WHAT YOU ARE ASKED TO DO:
In the entries below, find each line with the string "adds" and copy it.

+-------+

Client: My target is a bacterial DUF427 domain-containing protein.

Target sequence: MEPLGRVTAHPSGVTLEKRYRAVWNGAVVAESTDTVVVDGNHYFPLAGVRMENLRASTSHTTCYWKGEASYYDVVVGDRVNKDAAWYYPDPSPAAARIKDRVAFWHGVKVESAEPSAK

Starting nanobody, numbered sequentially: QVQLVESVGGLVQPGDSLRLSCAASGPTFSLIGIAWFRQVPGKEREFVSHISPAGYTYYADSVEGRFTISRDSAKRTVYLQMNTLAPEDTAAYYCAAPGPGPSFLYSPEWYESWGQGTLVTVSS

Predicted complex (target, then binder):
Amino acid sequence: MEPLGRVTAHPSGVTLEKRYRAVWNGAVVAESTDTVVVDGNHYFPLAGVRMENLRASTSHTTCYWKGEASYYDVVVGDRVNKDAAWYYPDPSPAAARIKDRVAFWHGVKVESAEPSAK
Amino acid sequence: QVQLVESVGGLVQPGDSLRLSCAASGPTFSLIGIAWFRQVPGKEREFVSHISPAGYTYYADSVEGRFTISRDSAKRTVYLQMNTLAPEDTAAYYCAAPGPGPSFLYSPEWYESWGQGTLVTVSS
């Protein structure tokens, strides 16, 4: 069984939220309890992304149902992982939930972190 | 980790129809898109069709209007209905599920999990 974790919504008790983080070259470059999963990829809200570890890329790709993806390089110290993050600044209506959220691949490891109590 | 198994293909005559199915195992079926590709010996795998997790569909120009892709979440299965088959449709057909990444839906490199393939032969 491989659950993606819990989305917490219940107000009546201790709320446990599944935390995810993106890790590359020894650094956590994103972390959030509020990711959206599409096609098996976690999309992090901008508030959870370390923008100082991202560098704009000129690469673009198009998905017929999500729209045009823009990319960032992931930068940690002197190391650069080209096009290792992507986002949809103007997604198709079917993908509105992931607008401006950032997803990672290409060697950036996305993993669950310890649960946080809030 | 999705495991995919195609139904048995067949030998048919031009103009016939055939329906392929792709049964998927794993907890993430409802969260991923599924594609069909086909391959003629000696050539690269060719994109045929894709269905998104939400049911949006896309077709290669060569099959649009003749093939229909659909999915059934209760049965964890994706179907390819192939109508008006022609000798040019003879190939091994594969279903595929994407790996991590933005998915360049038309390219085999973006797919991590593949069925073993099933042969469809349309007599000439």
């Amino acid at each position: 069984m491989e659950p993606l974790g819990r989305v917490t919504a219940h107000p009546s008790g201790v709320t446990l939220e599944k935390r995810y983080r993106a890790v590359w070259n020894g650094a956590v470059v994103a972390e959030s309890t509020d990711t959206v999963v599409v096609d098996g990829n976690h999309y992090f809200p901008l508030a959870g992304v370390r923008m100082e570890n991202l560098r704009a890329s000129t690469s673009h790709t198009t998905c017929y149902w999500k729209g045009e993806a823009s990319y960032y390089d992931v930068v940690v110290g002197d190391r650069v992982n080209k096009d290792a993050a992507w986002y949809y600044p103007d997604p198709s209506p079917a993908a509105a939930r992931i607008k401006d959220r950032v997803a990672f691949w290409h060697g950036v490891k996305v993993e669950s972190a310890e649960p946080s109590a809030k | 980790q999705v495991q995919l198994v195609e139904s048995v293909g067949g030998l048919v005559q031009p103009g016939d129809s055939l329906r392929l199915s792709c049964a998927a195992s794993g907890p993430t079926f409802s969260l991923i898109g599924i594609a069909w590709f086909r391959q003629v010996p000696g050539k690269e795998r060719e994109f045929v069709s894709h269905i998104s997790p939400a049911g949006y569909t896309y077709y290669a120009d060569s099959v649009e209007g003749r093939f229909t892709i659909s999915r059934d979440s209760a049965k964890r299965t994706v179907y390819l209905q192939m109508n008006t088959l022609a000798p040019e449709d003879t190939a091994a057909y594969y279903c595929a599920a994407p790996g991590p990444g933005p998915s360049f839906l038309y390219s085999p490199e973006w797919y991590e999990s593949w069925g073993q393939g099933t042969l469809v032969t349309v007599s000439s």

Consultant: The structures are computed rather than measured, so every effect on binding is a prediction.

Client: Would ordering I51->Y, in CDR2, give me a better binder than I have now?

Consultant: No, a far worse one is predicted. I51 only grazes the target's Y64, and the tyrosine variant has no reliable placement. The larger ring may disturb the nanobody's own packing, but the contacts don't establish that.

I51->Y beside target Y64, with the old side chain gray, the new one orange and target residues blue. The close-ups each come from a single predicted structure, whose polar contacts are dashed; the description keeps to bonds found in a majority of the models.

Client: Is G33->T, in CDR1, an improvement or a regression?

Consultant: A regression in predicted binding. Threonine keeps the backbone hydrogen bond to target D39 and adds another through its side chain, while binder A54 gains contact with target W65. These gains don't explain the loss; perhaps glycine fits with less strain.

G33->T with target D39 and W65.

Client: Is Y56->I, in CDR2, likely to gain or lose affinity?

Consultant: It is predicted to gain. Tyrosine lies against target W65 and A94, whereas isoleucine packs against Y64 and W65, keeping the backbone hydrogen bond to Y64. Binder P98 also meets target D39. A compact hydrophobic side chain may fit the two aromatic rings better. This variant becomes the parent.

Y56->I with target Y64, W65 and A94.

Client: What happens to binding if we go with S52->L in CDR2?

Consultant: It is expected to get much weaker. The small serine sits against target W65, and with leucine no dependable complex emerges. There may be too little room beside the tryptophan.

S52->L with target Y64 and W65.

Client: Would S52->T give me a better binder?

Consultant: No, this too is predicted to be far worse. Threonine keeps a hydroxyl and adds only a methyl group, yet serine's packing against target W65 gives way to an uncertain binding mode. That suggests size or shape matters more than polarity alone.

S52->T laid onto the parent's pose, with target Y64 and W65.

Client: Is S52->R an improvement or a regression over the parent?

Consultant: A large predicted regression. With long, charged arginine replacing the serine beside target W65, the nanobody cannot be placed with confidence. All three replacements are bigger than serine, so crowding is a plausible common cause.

+-------+

FINISHED TASK:
Consultant: A regression in predicted binding. Threonine keeps the backbone hydrogen bond to target D39 and adds another through its side chain, while binder A54 gains contact with target W65. These gains don't explain the loss; perhaps glycine fits with less strain.
Consultant: No, this too is predicted to be far worse. Threonine keeps a hydroxyl and adds only a methyl group, yet serine's packing against target W65 gives way to an uncertain binding mode. That suggests size or shape matters more than polarity alone.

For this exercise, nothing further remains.